Uterine adenofibroma was first described by Ober in 1959 as a form of mixed mesodermal tumor in which the stromal and epithelial components are benign. Cervical adenofibroma is a rare disorder and accounts for 10% of uterine adenofibromas. The tumor is clinically and histologically benign [1, 2]. However, multiple recurrences [3], local invasion [4] and involvement by adenocarcinoma [5] have been reported. Adenofibromas occur most frequently in peri- or postmenopausal women and symptoms are usually abnormal genital bleeding [6].

We present a patient with an adenofibroma of the uterine cervix.

Case report

A 55-year-old- woman, gravida 4 para 4, was admitted to the gynecology clinic at Siirt Women's Health and Children's Hospital in January 2007 with the chief complaint of genital bleeding that she had been experiencing for about 3 months. Her past medical history included hypertension.

Gynecologic examination revealed a firm, pedunculated 2 × 2 cm polypoid lesion on the cervix and slightly enlarged uterus. Laboratory data were unremarkable. A diagnostic polypectomy was performed. Microscopically, the tumor consisted of benign dilated cystic endometrial glands and stromal components. Histopathological findings of the cervical biopsy specimen confirmed the diagnosis cervical adenofibroma (Fig. 1).

Fig. 1
figure 1

The tumor consisted of an admixture of fibroconnective tissue which forms papillary projections and large irregular glands lined by endocervical-type epithelium

Full size image

At laparotomy, examination of the pelvis revealed a slightly enlarged uterus. Total hysterectomy with bilateral salpingoophorectomy was performed. Postoperative pathological examination revealed that this lesion did not extend to the endometrium.

Discussion

Mixed mesodermal tumors contain both epithelial and mesencymal cells, which comprise a rare group of uterine lesions, and the exact clinical and pathological features of the lesions are still being defined. They can be subdivided into benign and malignant lesions. Benign lesions include adenofibroma and adenomyoma.
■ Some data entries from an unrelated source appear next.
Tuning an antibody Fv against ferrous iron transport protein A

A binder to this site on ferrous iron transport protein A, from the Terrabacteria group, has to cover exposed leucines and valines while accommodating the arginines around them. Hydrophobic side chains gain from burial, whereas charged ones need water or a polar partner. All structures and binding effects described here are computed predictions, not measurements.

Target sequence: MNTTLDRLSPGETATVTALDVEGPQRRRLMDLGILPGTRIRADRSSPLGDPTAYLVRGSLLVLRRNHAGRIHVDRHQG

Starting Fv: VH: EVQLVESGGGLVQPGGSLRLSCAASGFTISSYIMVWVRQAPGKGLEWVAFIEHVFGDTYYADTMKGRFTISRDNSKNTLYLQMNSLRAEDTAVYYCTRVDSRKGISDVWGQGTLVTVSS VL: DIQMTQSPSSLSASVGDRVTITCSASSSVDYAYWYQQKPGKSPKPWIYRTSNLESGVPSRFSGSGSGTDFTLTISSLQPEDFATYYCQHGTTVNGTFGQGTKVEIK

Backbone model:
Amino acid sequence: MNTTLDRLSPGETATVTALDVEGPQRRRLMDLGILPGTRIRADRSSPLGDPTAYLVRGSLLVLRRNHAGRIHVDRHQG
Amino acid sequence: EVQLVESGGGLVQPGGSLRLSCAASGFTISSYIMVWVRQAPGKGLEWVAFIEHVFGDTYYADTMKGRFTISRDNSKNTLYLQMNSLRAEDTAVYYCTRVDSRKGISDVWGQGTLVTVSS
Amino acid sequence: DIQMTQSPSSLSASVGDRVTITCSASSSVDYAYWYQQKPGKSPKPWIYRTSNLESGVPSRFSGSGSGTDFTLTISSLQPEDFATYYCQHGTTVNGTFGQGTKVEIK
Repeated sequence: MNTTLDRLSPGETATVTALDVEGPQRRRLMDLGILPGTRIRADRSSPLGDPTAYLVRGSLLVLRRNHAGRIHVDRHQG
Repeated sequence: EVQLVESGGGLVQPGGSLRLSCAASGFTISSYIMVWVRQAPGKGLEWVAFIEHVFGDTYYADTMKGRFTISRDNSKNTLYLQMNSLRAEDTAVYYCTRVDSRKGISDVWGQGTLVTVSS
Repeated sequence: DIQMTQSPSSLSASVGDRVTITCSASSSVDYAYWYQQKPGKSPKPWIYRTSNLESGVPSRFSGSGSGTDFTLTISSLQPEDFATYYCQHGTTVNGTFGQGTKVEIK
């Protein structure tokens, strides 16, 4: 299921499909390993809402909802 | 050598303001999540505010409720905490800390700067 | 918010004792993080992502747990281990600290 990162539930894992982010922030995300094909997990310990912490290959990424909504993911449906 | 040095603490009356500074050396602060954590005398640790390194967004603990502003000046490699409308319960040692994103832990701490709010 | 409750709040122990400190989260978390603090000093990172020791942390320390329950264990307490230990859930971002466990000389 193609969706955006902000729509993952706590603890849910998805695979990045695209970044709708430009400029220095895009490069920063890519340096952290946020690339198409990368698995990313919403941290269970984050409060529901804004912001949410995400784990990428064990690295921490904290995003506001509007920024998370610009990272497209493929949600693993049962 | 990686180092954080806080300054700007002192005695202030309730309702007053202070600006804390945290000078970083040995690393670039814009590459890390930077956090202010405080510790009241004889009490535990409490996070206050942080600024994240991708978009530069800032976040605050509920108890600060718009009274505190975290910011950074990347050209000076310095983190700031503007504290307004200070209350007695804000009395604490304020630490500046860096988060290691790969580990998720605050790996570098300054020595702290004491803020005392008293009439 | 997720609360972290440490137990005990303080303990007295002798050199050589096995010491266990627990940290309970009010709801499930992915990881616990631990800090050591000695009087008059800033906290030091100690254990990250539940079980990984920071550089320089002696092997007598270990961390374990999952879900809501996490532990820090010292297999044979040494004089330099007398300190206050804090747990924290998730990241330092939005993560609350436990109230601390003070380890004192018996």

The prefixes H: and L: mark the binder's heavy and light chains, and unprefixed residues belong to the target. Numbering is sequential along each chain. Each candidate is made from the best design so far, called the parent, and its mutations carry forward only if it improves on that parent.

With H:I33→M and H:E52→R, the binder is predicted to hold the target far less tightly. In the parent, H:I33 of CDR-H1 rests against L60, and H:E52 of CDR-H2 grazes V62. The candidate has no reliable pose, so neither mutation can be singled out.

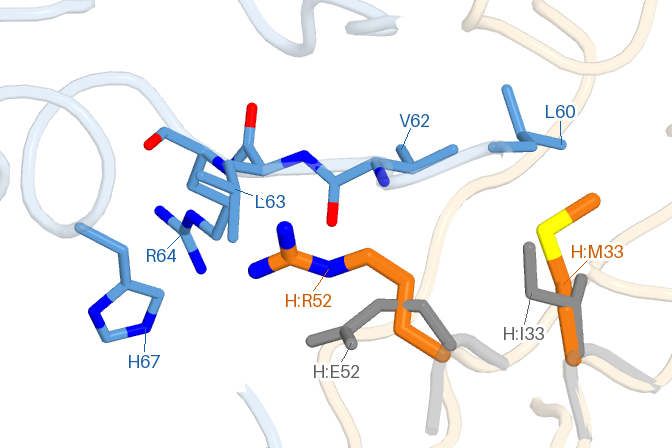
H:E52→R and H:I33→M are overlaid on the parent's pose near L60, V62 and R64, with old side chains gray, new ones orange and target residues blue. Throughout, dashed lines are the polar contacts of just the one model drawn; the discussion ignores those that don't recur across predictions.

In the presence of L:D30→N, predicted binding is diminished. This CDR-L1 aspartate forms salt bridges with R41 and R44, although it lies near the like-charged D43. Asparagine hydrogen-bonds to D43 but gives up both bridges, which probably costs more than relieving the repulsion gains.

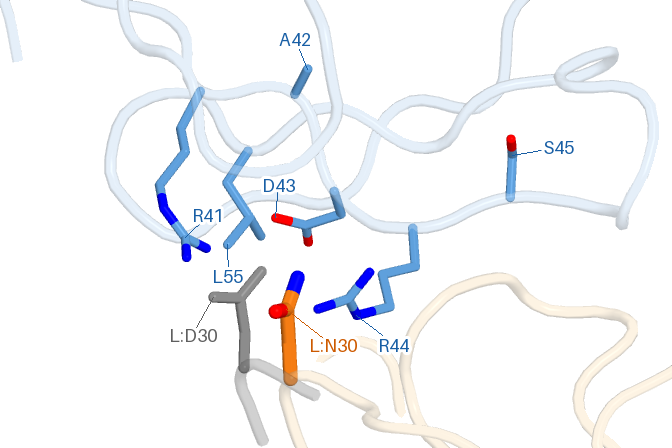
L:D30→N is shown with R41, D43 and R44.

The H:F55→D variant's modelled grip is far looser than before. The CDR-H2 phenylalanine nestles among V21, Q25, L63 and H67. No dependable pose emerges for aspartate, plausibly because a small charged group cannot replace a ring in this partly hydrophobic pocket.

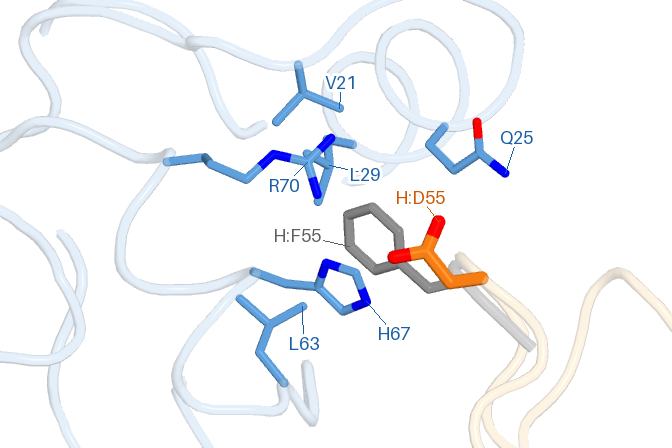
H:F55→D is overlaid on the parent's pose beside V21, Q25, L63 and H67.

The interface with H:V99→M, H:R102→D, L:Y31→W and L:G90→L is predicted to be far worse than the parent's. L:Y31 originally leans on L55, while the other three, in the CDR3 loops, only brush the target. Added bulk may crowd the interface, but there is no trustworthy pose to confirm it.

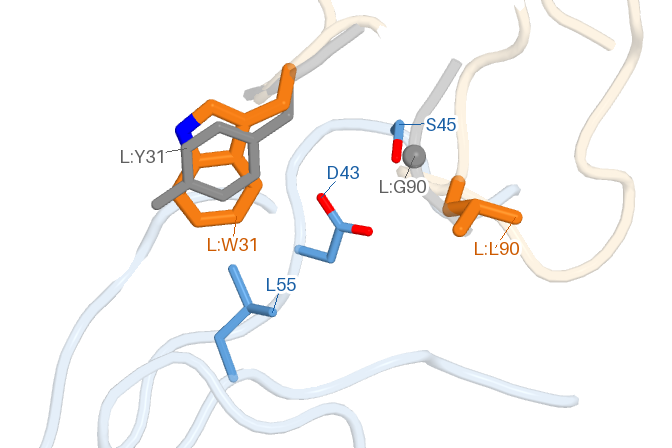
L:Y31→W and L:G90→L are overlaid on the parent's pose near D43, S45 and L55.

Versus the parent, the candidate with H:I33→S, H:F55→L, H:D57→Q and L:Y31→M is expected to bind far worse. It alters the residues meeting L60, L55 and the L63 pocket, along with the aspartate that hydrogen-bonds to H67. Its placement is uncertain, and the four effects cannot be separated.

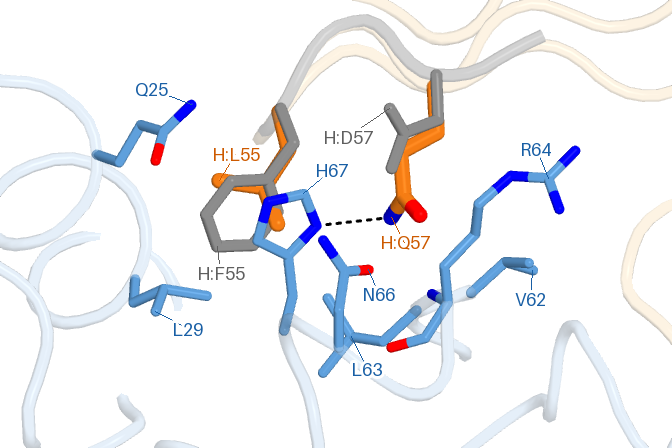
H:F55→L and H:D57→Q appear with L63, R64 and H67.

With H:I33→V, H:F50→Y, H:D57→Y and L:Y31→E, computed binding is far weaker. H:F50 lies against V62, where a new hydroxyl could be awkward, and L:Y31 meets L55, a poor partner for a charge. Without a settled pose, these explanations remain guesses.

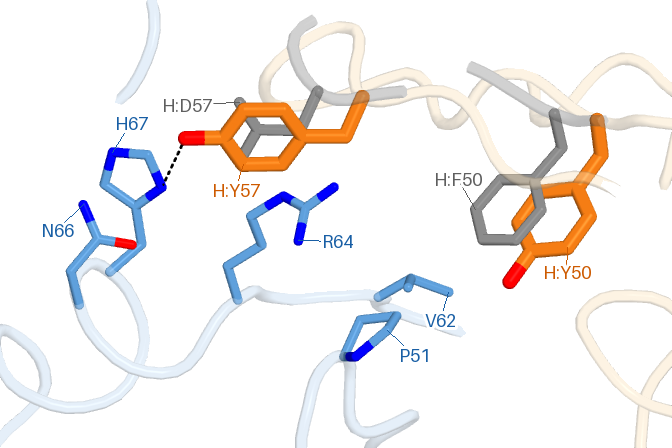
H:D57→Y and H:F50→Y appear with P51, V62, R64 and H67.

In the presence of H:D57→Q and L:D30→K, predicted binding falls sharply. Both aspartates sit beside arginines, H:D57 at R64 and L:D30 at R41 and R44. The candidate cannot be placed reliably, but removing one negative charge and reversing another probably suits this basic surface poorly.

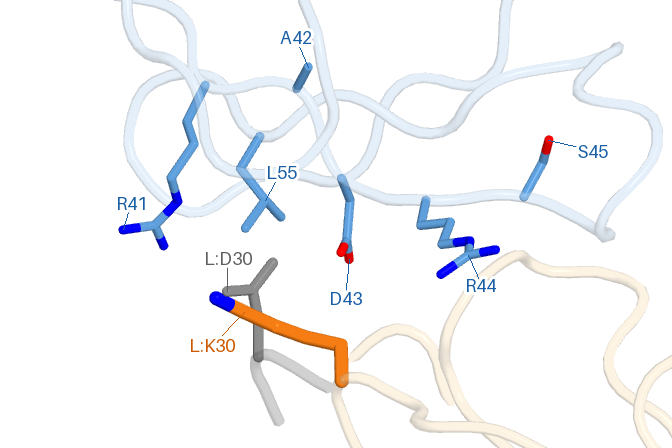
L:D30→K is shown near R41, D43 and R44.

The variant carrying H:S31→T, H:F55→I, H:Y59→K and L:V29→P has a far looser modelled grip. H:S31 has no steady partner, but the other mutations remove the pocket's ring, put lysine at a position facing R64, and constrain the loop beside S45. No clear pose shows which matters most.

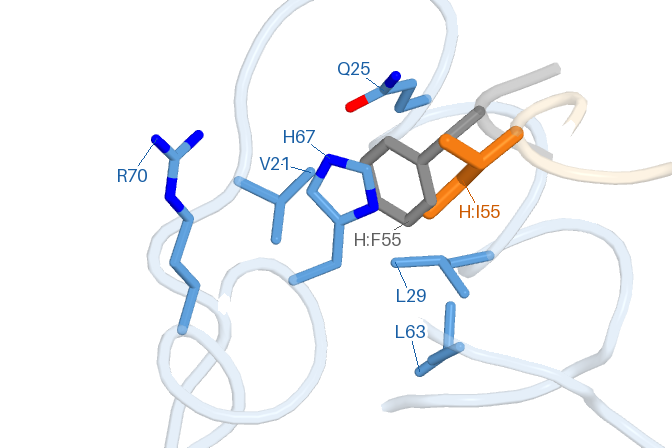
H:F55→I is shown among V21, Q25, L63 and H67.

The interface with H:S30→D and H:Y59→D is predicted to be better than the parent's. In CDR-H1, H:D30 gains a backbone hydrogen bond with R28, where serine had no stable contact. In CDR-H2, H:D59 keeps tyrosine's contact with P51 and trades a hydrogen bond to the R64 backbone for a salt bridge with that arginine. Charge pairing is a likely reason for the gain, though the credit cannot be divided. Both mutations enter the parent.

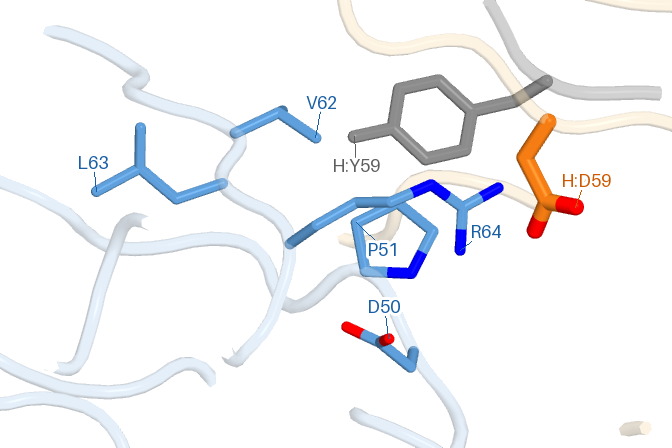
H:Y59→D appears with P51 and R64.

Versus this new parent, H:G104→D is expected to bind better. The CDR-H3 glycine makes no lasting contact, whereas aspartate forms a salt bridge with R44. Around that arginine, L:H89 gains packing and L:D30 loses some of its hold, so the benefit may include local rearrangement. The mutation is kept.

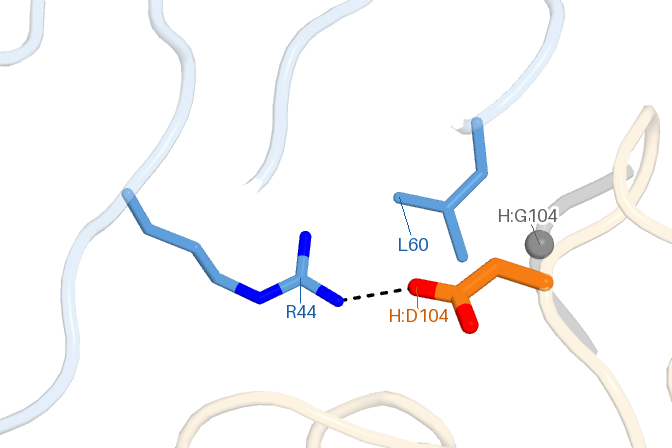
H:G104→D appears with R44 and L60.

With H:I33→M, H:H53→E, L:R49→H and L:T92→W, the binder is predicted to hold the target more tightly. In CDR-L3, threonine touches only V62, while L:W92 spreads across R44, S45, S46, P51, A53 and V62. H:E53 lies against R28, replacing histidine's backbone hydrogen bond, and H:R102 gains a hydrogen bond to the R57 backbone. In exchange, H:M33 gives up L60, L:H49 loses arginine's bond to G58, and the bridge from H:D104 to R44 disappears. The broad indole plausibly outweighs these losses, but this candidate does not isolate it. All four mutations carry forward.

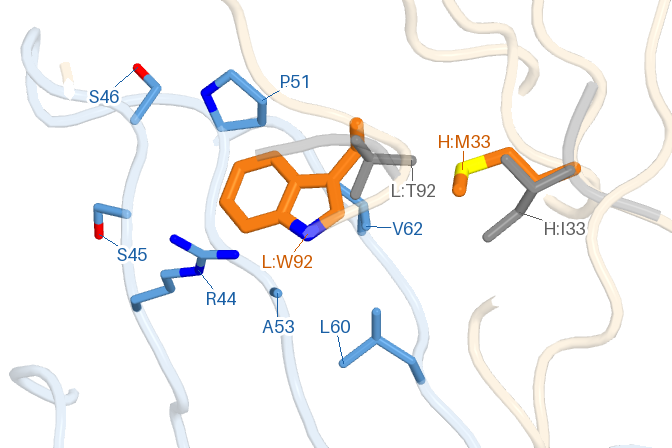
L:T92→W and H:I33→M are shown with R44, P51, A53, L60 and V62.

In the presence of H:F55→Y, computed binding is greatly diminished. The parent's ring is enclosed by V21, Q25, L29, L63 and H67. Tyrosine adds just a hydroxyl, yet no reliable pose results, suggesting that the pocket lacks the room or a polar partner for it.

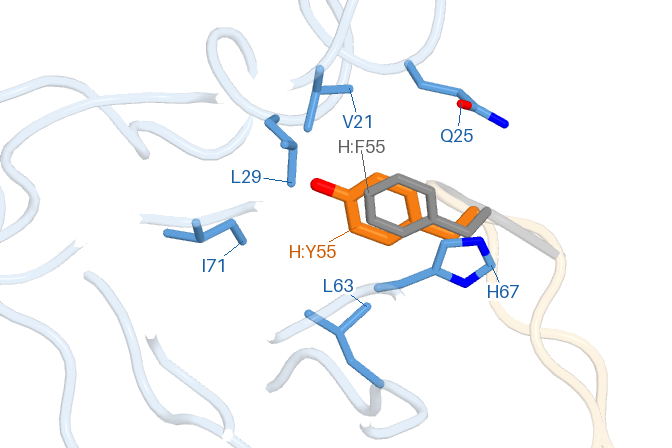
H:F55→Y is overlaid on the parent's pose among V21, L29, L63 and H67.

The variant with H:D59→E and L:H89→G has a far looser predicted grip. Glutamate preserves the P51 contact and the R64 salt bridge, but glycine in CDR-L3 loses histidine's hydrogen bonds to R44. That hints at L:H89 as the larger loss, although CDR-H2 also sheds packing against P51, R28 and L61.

Malignant lesions include adenosarcoma, carcinosarcoma (malignant mixed tumor), and carcinofibroma.

Adenofibroma most commonly arises from the endometrium, but 10% of the tumors originate in the cervix [7]. They usually present as broad-based polypoid masses that often have villous and spongy cut surfaces with cystic spaces surrounded by firm tissue [8].

Adenofibromas can be seen in patients of any age, but they occur most frequently in peri- or postmenopausal women [6]. The most common presenting symptom is abnormal vaginal bleeding. Some patients have a history of prior removal of polyps or a history of tamoxifen therapy [9].

It is clinically important to distinguish adenofibromas from adenosarcomas. Clement and Scully [7] have recommended the following criteria for the pathologic diagnosis of adenosarcoma rather than adenofibroma when one or more of the following signs are present: a stromal mitotic count of ≥2 per 10 high power fields (HPF), marked stromal cellularity, and more than mild degrees of stromal nuclear atypia. On the other hand, Zaloudek et al. [10] suggested that adenosarcomas should be diagnosed when mitosis is more than 4 cells in 10 HPF. The histological differential diagnosis of adenofibroma and adenosarcoma includes endometrial polyps, which are at the benign end of the histologic spectrum, and carcinosarcoma and endometrial stromal sarcoma, at the malignant end.

Hysterectomy is the preferred treatment for an adenofibroma because the neoplasm may recur if it is not completely curetted or excised [3]. Moreover, there is a report that adenofibromas can change to adenosarcomas [3].